In three years, the little catcher from Maui had become the leader on the 2004 national champions. Three years later he was in the majors. He came to the Washington Nationals at the 2012 trade deadline, and he will begin the 2013 season as their starting catcher. In less than a half a season, Suzuki became the nerve center for the Nationals’ pitching staff.  He arrives at Space Coast Stadium daily at 6:30 a.m., the first one there, to work alone. He greets teammates with relentless positivity and cheerful prodding. 

 As a kid, Suzuki devoured Atlanta Braves games on TBS, usually the only baseball he could watch. He loved to play. A random connection — a Fullerton assistant coach played college ball with a high school coach on Maui — opened the door for him to play in college. In 2004, he won the Johnny Bench Award as the country’s best catcher and led Fullerton to a national title. The Oakland Athletics noticed and drafted the once unknown kid with the 67th overall pick. Early in his minor league career, Suzuki called Horton with a problem. His professional coaches wanted him to curtail his exuberance, to not be a “rah-rah college guy.” Suzuki was taken aback. 

 “It was kind of a slap in the face to him,” said Horton, now the coach at Oregon.... 

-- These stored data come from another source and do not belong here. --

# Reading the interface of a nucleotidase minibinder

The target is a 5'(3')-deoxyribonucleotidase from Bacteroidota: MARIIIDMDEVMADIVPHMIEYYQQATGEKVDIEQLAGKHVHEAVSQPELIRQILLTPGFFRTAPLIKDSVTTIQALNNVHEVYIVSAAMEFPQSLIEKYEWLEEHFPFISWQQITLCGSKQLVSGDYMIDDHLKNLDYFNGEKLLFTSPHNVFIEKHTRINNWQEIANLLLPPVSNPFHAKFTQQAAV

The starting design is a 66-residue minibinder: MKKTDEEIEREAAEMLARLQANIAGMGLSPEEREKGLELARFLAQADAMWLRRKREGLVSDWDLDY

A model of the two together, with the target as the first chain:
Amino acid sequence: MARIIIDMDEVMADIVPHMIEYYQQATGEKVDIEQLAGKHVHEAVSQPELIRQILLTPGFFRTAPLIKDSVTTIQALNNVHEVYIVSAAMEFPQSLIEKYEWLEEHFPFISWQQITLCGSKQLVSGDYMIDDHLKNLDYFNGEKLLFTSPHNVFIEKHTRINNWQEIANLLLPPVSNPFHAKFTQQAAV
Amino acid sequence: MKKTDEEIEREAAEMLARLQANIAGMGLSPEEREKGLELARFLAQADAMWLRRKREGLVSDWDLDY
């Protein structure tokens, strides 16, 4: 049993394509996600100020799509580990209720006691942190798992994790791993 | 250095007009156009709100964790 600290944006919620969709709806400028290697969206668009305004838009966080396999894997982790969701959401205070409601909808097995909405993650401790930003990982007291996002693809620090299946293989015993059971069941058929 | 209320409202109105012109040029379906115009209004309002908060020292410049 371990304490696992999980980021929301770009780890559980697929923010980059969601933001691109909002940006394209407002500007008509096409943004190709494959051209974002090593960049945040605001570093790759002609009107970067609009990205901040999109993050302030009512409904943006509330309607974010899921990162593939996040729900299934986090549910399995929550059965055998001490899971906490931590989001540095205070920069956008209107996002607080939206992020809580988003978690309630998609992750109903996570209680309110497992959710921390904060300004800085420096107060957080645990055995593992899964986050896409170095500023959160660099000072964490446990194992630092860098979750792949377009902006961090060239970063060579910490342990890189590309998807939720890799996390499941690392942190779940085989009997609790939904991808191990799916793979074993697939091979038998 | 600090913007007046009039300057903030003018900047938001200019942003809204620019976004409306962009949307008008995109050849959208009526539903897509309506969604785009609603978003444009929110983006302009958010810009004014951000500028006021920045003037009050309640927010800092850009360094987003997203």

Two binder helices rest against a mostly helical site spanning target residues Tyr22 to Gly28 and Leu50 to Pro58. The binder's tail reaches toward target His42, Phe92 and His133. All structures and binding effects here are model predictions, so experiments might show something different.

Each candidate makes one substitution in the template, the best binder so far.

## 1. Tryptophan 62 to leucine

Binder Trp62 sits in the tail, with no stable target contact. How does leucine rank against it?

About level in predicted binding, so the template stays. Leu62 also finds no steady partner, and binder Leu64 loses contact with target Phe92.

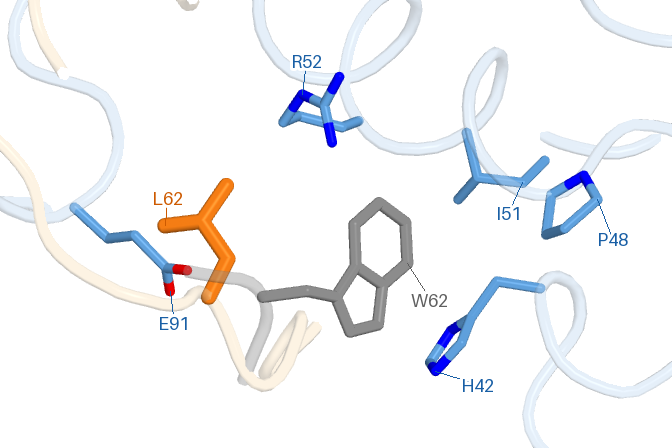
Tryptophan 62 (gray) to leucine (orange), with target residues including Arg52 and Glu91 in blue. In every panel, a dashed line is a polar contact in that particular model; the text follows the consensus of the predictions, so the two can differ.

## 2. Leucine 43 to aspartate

 In his last final 29 games of the regular season, Suzuki batted .309 with a .362 on-base percentage and a .500 slugging percentage with five homers. At one point, he started 11 of 12 games. If he could walk, he played. “He’s a gamer,” Desmond said. “He plays banged up. There’s nothing better than a foul ball going off his arm, and he just bounces up and says, ‘Here.’ He tells the umpire to get back behind the plate. Let’s go.”